Lp-PLA2-/- mice had similar degree of airway inflammation, circulating and local IgE but attenuated IL-4 and IL-5 release in the BAL fluid when compared with WT mice. (A): Representative photomicrographs of H&E stained sections from formalin fixed and paraffin embedded lung tissue of each group. (B): Inflammation was semi-quantitatively assessed (median shown; n=3-11). The following inflammation score was used: (0-0.5): no infiltrates, intact lung structure. (1-1.5): <10 inflammatory cells/field. (2-2.5): Peri-bronchial/peri-vascular infiltrates. (3-3.5): peribronchial/vascular cuffing with parenchymal extensions. The entire tissue section was scored. (C-D): Total IgE and anti-Af specific IgE was measured by ELISA from serum and BAL samples of either non-sensitized (n=3) or Af-sensitized (n=11-16) mice. All animals received a single Af challenge.

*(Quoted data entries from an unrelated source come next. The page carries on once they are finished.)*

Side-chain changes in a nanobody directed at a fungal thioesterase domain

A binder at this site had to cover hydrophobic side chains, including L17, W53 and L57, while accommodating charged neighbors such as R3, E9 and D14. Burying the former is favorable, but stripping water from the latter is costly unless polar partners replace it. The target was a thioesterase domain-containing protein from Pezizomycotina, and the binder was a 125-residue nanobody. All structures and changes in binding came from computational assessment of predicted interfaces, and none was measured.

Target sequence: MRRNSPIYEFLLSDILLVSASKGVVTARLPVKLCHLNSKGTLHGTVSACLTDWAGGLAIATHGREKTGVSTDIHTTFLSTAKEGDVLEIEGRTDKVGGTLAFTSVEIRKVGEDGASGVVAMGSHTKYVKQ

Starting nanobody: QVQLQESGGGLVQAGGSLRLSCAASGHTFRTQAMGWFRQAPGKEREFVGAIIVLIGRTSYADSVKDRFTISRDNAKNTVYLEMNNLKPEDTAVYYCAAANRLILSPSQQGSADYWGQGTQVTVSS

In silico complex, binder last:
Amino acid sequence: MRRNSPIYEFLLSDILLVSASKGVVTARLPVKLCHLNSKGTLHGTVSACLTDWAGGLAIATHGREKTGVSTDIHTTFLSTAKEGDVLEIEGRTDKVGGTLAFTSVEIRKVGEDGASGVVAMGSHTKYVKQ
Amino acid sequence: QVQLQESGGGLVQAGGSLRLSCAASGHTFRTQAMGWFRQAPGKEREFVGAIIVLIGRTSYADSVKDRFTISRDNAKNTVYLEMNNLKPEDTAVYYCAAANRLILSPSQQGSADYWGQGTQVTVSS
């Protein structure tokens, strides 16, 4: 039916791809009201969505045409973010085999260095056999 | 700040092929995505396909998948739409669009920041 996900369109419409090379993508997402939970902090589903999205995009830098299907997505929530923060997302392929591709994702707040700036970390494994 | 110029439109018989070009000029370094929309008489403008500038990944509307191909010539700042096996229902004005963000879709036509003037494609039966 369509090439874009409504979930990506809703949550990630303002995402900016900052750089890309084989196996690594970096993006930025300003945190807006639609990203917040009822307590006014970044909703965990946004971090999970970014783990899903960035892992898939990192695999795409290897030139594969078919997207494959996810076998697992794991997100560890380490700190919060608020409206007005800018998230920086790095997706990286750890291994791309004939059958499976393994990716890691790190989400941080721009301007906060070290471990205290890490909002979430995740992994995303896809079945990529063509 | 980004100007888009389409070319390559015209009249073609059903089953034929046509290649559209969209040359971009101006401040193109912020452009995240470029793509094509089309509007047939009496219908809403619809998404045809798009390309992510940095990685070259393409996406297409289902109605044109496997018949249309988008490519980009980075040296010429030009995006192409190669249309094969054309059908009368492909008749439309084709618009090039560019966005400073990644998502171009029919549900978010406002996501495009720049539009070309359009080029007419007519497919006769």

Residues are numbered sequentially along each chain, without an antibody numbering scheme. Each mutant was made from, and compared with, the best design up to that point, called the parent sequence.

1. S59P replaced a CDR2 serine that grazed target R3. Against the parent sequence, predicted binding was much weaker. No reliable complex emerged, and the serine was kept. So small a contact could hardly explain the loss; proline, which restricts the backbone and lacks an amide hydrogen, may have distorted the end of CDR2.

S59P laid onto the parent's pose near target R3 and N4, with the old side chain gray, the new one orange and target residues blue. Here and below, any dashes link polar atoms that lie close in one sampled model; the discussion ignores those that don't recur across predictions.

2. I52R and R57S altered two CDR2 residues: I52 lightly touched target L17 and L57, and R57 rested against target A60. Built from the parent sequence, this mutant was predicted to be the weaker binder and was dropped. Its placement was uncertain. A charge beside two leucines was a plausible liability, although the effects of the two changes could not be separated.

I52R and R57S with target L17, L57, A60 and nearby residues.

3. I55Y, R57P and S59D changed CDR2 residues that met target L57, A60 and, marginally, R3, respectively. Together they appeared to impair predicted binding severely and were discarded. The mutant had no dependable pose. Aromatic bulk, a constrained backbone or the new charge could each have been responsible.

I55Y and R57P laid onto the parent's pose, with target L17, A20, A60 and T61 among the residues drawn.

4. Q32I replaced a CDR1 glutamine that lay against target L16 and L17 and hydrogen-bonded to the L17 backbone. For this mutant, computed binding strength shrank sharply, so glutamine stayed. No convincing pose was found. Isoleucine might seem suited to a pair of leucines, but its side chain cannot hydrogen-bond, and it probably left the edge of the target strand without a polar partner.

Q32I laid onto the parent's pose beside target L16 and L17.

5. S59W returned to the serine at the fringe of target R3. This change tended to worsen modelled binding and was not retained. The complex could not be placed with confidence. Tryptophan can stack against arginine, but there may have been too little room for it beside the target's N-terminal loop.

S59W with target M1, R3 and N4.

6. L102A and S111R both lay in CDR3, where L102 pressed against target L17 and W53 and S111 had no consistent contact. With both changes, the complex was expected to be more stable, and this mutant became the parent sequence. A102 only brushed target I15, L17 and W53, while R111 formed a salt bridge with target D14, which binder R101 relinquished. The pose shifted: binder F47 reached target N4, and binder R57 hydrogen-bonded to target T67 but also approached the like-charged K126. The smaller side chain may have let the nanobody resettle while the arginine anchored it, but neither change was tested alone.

Maxisorp 96-well plates were used and IgE was detected by HRP-conjugated anti-mouse IgE. Data presented as ng/ml for total IgE with group median (C) or OD450 nm with group median for anti-Af specific IgE (D). The measurements were performed in duplicates. (D left panel): A strong positive correlation is shown between serum Lp-PLA2/PAF-AH levels (ratio over naïve serum ctr) and Af specific serum IgE levels in WT mice (but not Lp-PLA2-/- mice, not shown), sensitized and challenged with Af. (E-F): Cytokine and chemokine levels in cell-free BAL supernatant were measured by a Luminex assay. (E): Correlation of Th2-related mediators with IL-4 (on the y axis). The points represent log10 transformed individual values. (F): Cytokine profiles shown among 4 groups, n=3-7. Data are presented as mean ± SEM, pg/ml. Student’t test *p<0.05.